Go through the lines below and copy each one that holds the string "sequence".

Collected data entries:
☆ ☆ ☆ ☆ ☆ ☆ ☆

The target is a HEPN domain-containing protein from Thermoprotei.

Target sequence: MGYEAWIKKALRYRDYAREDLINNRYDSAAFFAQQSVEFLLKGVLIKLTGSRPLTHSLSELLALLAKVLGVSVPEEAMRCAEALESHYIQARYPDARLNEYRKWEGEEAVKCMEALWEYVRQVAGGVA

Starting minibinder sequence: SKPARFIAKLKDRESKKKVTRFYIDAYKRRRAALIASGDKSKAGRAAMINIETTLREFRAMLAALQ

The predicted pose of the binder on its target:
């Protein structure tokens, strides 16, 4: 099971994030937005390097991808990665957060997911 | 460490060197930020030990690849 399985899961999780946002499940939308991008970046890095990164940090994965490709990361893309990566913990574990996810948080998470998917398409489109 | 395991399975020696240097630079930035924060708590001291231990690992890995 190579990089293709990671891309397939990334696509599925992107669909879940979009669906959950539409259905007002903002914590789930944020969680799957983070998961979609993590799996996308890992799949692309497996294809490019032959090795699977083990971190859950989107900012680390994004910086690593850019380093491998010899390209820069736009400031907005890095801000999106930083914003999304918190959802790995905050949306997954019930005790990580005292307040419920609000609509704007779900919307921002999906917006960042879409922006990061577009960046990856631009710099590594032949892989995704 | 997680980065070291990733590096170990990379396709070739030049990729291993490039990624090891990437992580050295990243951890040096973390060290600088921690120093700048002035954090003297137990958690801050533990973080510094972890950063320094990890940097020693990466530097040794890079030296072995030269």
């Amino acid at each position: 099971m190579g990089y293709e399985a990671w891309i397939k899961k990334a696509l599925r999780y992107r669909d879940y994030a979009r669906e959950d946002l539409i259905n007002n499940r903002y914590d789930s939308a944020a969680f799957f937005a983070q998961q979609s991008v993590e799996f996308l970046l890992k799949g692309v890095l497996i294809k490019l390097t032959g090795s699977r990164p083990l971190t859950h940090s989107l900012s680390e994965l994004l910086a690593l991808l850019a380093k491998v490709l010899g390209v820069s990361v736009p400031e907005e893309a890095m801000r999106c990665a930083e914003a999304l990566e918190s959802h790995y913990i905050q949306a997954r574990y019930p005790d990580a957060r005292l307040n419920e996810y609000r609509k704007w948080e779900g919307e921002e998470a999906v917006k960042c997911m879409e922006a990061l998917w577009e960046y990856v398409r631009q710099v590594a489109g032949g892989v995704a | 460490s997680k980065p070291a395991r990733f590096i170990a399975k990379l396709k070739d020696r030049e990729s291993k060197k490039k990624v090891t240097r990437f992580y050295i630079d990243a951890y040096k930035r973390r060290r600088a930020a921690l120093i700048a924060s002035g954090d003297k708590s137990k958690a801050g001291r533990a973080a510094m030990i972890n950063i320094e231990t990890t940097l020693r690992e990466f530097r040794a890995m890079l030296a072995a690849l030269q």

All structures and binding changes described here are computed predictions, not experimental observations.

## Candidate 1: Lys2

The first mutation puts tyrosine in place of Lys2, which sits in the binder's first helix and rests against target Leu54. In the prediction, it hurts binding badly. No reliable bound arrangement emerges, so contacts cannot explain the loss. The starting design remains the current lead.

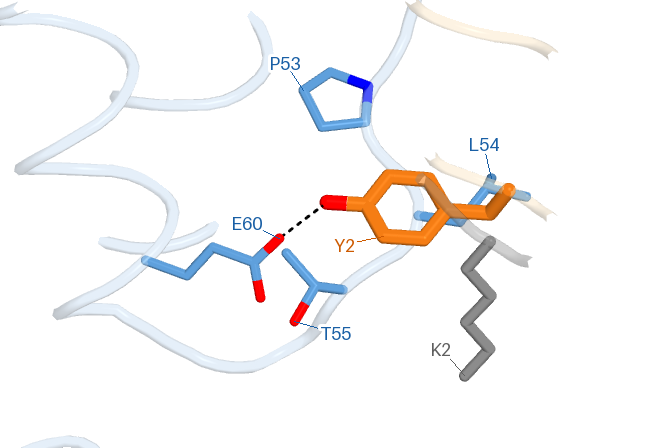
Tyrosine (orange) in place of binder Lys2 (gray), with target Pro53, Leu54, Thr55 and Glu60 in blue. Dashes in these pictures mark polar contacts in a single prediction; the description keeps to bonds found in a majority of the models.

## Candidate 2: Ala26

☆ ☆ ☆ ☆ ☆ ☆ ☆

THE COMPLETED TASK:
Target sequence: MGYEAWIKKALRYRDYAREDLINNRYDSAAFFAQQSVEFLLKGVLIKLTGSRPLTHSLSELLALLAKVLGVSVPEEAMRCAEALESHYIQARYPDARLNEYRKWEGEEAVKCMEALWEYVRQVAGGVA
Starting minibinder sequence: SKPARFIAKLKDRESKKKVTRFYIDAYKRRRAALIASGDKSKAGRAAMINIETTLREFRAMLAALQ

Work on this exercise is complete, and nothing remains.